** TASK TO CARRY OUT **
Print each entry below precisely as shown.

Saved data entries

-.-.-

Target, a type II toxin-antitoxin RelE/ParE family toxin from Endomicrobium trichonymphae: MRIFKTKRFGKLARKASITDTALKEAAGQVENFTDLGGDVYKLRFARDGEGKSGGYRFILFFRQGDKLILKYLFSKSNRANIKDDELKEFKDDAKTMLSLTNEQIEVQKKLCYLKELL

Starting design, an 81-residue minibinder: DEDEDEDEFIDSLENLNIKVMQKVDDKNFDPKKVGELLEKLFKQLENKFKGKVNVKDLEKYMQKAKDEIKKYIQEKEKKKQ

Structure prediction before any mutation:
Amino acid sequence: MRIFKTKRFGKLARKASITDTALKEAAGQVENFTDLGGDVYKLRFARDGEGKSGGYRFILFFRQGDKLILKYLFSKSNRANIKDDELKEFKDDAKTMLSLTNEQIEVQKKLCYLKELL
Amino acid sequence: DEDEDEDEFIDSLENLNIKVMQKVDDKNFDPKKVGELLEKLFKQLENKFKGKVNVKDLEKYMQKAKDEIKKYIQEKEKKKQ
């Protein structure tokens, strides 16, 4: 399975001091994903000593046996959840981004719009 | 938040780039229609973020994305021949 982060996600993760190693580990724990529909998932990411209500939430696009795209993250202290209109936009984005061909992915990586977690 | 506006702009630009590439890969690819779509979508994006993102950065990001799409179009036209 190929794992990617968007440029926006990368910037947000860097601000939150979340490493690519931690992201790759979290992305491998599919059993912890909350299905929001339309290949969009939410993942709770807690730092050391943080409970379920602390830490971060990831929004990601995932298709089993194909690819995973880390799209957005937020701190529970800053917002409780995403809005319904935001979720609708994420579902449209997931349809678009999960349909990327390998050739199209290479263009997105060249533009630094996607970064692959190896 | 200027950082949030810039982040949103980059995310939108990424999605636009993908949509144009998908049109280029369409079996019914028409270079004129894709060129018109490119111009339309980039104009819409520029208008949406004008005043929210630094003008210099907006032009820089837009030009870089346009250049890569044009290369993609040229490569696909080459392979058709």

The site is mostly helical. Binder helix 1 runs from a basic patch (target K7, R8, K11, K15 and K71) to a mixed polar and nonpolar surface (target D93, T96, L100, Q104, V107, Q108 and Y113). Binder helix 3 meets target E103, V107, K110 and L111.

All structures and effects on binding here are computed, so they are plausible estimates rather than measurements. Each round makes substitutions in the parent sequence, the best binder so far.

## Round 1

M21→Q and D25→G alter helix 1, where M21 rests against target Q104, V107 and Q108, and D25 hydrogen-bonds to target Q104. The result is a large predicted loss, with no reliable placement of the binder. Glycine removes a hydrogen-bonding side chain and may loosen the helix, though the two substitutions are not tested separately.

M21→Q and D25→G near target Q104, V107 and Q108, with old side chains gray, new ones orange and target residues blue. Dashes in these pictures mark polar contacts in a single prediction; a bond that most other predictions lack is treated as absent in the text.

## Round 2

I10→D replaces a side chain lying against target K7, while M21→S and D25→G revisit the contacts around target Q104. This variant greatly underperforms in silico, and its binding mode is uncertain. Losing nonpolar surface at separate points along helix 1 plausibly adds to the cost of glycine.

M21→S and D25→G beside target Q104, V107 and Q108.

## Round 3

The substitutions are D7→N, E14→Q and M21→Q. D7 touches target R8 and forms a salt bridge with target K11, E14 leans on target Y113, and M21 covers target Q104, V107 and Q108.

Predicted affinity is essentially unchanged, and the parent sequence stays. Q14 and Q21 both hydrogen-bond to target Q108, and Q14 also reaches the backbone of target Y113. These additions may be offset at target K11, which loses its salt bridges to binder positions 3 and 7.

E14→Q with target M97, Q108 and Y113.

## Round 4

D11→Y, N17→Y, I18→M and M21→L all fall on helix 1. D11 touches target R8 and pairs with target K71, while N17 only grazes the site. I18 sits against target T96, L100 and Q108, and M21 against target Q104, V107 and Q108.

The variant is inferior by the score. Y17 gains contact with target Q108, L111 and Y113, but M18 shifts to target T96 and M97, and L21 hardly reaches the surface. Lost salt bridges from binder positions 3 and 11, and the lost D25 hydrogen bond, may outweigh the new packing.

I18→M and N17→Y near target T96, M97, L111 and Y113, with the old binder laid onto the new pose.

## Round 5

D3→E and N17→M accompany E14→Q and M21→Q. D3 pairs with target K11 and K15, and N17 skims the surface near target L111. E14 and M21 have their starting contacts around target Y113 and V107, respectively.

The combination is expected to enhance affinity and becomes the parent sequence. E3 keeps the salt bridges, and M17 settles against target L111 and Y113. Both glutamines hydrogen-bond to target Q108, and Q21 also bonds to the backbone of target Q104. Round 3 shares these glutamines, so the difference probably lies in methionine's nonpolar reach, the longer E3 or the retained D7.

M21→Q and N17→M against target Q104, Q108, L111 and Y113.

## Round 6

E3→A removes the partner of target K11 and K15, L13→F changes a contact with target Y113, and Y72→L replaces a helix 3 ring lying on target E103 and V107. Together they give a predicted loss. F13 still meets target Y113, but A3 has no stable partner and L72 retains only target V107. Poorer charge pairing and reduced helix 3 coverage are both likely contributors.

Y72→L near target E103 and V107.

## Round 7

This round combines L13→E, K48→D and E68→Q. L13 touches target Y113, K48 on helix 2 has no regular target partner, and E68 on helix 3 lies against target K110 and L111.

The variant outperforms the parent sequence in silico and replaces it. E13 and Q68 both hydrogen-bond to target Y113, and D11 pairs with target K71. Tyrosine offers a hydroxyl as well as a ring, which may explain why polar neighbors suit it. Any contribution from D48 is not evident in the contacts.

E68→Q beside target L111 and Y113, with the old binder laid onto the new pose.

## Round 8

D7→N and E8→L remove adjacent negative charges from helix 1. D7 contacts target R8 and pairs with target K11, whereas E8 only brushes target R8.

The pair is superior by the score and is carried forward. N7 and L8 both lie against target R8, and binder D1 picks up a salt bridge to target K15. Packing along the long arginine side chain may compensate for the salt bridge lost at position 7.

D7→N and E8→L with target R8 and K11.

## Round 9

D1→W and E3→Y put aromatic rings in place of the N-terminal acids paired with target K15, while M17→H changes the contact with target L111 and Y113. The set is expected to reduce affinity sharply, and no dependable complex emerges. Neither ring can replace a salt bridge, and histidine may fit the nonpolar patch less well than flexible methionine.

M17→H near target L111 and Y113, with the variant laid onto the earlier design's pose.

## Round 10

-.-.-

** TASK OUTPUT **
Target, a type II toxin-antitoxin RelE/ParE family toxin from Endomicrobium trichonymphae: MRIFKTKRFGKLARKASITDTALKEAAGQVENFTDLGGDVYKLRFARDGEGKSGGYRFILFFRQGDKLILKYLFSKSNRANIKDDELKEFKDDAKTMLSLTNEQIEVQKKLCYLKELL

Starting design, an 81-residue minibinder: DEDEDEDEFIDSLENLNIKVMQKVDDKNFDPKKVGELLEKLFKQLENKFKGKVNVKDLEKYMQKAKDEIKKYIQEKEKKKQ

Structure prediction before any mutation:
Amino acid sequence: MRIFKTKRFGKLARKASITDTALKEAAGQVENFTDLGGDVYKLRFARDGEGKSGGYRFILFFRQGDKLILKYLFSKSNRANIKDDELKEFKDDAKTMLSLTNEQIEVQKKLCYLKELL
Amino acid sequence: DEDEDEDEFIDSLENLNIKVMQKVDDKNFDPKKVGELLEKLFKQLENKFKGKVNVKDLEKYMQKAKDEIKKYIQEKEKKKQ
């Protein structure tokens, strides 16, 4: 399975001091994903000593046996959840981004719009 | 938040780039229609973020994305021949 982060996600993760190693580990724990529909998932990411209500939430696009795209993250202290209109936009984005061909992915990586977690 | 506006702009630009590439890969690819779509979508994006993102950065990001799409179009036209 190929794992990617968007440029926006990368910037947000860097601000939150979340490493690519931690992201790759979290992305491998599919059993912890909350299905929001339309290949969009939410993942709770807690730092050391943080409970379920602390830490971060990831929004990601995932298709089993194909690819995973880390799209957005937020701190529970800053917002409780995403809005319904935001979720609708994420579902449209997931349809678009999960349909990327390998050739199209290479263009997105060249533009630094996607970064692959190896 | 200027950082949030810039982040949103980059995310939108990424999605636009993908949509144009998908049109280029369409079996019914028409270079004129894709060129018109490119111009339309980039104009819409520029208008949406004008005043929210630094003008210099907006032009820089837009030009870089346009250049890569044009290369993609040229490569696909080459392979058709």

The site is mostly helical. Binder helix 1 runs from a basic patch (target K7, R8, K11, K15 and K71) to a mixed polar and nonpolar surface (target D93, T96, L100, Q104, V107, Q108 and Y113). Binder helix 3 meets target E103, V107, K110 and L111.

All structures and effects on binding here are computed, so they are plausible estimates rather than measurements. Each round makes substitutions in the parent sequence, the best binder so far.

## Round 1

M21→Q and D25→G alter helix 1, where M21 rests against target Q104, V107 and Q108, and D25 hydrogen-bonds to target Q104. The result is a large predicted loss, with no reliable placement of the binder. Glycine removes a hydrogen-bonding side chain and may loosen the helix, though the two substitutions are not tested separately.

M21→Q and D25→G near target Q104, V107 and Q108, with old side chains gray, new ones orange and target residues blue. Dashes in these pictures mark polar contacts in a single prediction; a bond that most other predictions lack is treated as absent in the text.

## Round 2

I10→D replaces a side chain lying against target K7, while M21→S and D25→G revisit the contacts around target Q104. This variant greatly underperforms in silico, and its binding mode is uncertain. Losing nonpolar surface at separate points along helix 1 plausibly adds to the cost of glycine.

M21→S and D25→G beside target Q104, V107 and Q108.

## Round 3

The substitutions are D7→N, E14→Q and M21→Q. D7 touches target R8 and forms a salt bridge with target K11, E14 leans on target Y113, and M21 covers target Q104, V107 and Q108.

Predicted affinity is essentially unchanged, and the parent sequence stays. Q14 and Q21 both hydrogen-bond to target Q108, and Q14 also reaches the backbone of target Y113. These additions may be offset at target K11, which loses its salt bridges to binder positions 3 and 7.

E14→Q with target M97, Q108 and Y113.

## Round 4

D11→Y, N17→Y, I18→M and M21→L all fall on helix 1. D11 touches target R8 and pairs with target K71, while N17 only grazes the site. I18 sits against target T96, L100 and Q108, and M21 against target Q104, V107 and Q108.

The variant is inferior by the score. Y17 gains contact with target Q108, L111 and Y113, but M18 shifts to target T96 and M97, and L21 hardly reaches the surface. Lost salt bridges from binder positions 3 and 11, and the lost D25 hydrogen bond, may outweigh the new packing.

I18→M and N17→Y near target T96, M97, L111 and Y113, with the old binder laid onto the new pose.

## Round 5

D3→E and N17→M accompany E14→Q and M21→Q. D3 pairs with target K11 and K15, and N17 skims the surface near target L111. E14 and M21 have their starting contacts around target Y113 and V107, respectively.

The combination is expected to enhance affinity and becomes the parent sequence. E3 keeps the salt bridges, and M17 settles against target L111 and Y113. Both glutamines hydrogen-bond to target Q108, and Q21 also bonds to the backbone of target Q104. Round 3 shares these glutamines, so the difference probably lies in methionine's nonpolar reach, the longer E3 or the retained D7.

M21→Q and N17→M against target Q104, Q108, L111 and Y113.

## Round 6

E3→A removes the partner of target K11 and K15, L13→F changes a contact with target Y113, and Y72→L replaces a helix 3 ring lying on target E103 and V107. Together they give a predicted loss. F13 still meets target Y113, but A3 has no stable partner and L72 retains only target V107. Poorer charge pairing and reduced helix 3 coverage are both likely contributors.

Y72→L near target E103 and V107.

## Round 7

This round combines L13→E, K48→D and E68→Q. L13 touches target Y113, K48 on helix 2 has no regular target partner, and E68 on helix 3 lies against target K110 and L111.

The variant outperforms the parent sequence in silico and replaces it. E13 and Q68 both hydrogen-bond to target Y113, and D11 pairs with target K71. Tyrosine offers a hydroxyl as well as a ring, which may explain why polar neighbors suit it. Any contribution from D48 is not evident in the contacts.

E68→Q beside target L111 and Y113, with the old binder laid onto the new pose.

## Round 8

D7→N and E8→L remove adjacent negative charges from helix 1. D7 contacts target R8 and pairs with target K11, whereas E8 only brushes target R8.

The pair is superior by the score and is carried forward. N7 and L8 both lie against target R8, and binder D1 picks up a salt bridge to target K15. Packing along the long arginine side chain may compensate for the salt bridge lost at position 7.

D7→N and E8→L with target R8 and K11.

## Round 9

D1→W and E3→Y put aromatic rings in place of the N-terminal acids paired with target K15, while M17→H changes the contact with target L111 and Y113. The set is expected to reduce affinity sharply, and no dependable complex emerges. Neither ring can replace a salt bridge, and histidine may fit the nonpolar patch less well than flexible methionine.

M17→H near target L111 and Y113, with the variant laid onto the earlier design's pose.

## Round 10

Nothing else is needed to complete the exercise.